**Your instructions:** Whenever a line of the data below holds the string "binding", copy that line.

**Records supplied:**
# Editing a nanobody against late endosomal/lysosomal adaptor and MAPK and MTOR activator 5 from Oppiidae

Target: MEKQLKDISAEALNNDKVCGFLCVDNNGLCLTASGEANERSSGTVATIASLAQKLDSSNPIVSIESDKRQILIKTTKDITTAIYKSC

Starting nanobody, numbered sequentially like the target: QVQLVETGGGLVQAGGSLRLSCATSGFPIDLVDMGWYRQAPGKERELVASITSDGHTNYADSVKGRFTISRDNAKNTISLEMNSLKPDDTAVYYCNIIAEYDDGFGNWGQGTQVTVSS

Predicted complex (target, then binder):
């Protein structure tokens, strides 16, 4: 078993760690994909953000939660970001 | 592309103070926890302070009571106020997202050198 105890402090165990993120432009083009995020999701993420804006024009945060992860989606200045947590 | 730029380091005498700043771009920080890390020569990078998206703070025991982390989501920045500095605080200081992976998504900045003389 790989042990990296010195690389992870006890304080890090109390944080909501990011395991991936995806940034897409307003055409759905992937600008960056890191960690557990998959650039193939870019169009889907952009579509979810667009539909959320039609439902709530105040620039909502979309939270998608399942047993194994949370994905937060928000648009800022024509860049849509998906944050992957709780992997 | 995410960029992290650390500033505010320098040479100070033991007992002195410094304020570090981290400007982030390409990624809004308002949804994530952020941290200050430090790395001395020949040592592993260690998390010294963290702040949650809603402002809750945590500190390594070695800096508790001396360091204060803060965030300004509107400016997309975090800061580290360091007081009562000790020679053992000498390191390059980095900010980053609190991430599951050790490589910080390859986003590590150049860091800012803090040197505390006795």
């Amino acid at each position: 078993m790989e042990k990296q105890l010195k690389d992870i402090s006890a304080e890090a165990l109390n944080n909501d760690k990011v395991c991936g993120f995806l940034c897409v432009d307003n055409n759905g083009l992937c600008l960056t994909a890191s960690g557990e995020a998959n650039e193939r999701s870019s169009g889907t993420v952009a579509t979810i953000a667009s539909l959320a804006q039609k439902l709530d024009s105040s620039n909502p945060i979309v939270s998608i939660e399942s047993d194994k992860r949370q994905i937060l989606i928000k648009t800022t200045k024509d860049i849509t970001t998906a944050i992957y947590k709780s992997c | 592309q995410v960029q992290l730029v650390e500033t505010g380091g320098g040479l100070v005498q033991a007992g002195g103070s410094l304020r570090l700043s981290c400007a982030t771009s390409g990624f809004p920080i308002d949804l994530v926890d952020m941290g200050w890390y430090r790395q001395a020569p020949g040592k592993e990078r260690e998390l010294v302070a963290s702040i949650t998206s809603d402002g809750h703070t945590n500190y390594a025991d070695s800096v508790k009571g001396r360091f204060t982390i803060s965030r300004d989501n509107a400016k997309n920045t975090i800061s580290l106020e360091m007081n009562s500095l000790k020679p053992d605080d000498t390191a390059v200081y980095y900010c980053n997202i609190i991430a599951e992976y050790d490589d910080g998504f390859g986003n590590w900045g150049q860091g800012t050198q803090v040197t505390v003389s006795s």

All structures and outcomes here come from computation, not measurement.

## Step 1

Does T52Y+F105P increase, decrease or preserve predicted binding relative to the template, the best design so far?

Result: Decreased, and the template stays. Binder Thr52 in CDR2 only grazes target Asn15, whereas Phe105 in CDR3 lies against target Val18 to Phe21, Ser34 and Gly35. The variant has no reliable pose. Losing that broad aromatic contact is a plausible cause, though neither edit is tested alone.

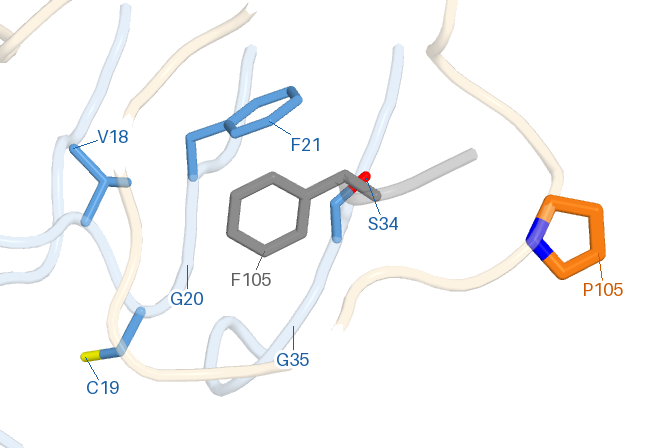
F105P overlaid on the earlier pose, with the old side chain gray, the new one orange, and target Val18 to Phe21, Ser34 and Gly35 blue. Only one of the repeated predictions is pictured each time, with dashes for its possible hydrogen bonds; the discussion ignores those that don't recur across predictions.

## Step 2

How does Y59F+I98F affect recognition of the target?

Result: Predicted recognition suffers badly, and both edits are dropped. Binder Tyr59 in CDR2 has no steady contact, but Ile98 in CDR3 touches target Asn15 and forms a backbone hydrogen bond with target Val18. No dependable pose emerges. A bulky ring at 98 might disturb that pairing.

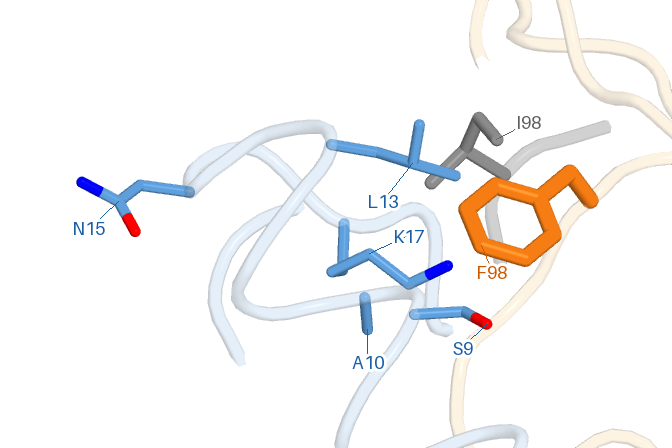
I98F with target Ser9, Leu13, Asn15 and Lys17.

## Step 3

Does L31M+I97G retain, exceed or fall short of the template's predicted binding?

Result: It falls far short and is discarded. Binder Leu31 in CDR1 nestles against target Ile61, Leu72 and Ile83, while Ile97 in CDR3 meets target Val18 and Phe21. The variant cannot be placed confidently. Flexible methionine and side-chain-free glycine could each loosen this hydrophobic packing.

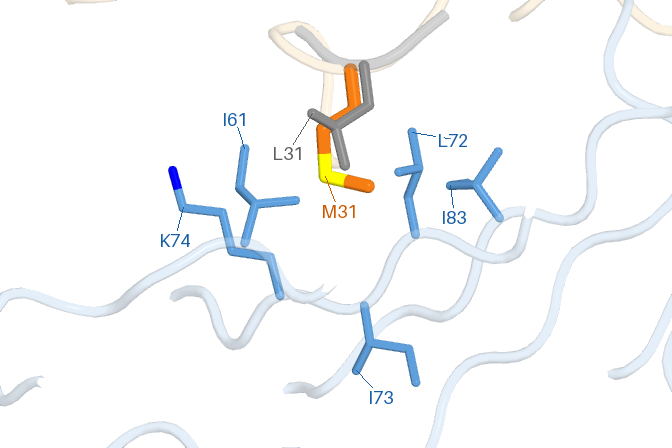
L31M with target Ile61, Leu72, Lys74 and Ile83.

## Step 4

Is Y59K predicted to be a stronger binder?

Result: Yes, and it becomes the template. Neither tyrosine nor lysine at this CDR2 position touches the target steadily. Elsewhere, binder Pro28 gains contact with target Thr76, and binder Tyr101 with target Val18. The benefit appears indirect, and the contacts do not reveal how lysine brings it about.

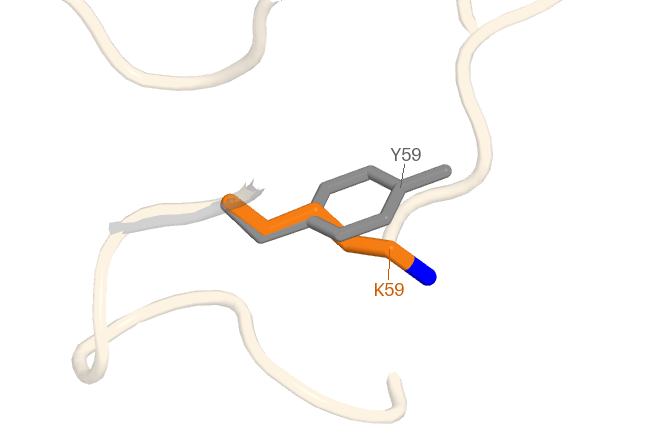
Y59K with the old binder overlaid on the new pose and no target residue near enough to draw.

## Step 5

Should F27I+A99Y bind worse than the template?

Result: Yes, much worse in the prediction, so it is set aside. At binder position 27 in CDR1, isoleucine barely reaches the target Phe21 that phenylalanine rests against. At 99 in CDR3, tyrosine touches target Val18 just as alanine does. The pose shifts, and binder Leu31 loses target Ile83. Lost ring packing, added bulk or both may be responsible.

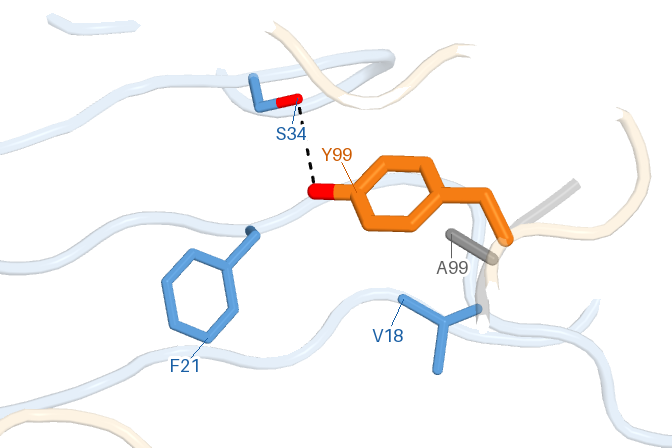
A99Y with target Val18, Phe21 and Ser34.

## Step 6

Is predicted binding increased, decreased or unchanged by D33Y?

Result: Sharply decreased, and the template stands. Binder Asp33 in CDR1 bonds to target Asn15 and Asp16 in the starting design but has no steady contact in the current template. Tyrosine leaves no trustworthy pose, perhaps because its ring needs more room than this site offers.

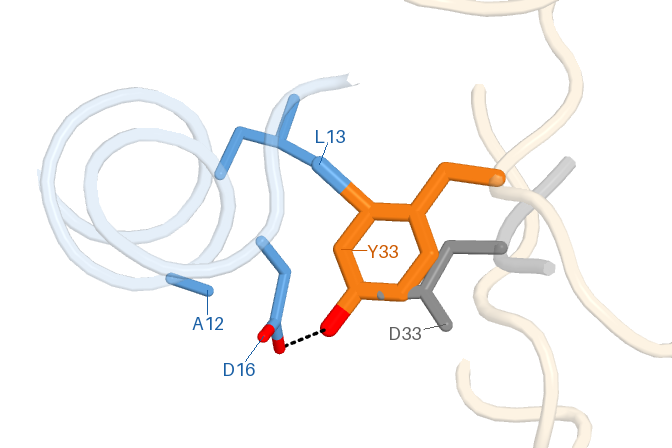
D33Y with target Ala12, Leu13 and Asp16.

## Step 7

**Finished task:**
Does T52Y+F105P increase, decrease or preserve predicted binding relative to the template, the best design so far?
Does L31M+I97G retain, exceed or fall short of the template's predicted binding?
Is predicted binding increased, decreased or unchanged by D33Y?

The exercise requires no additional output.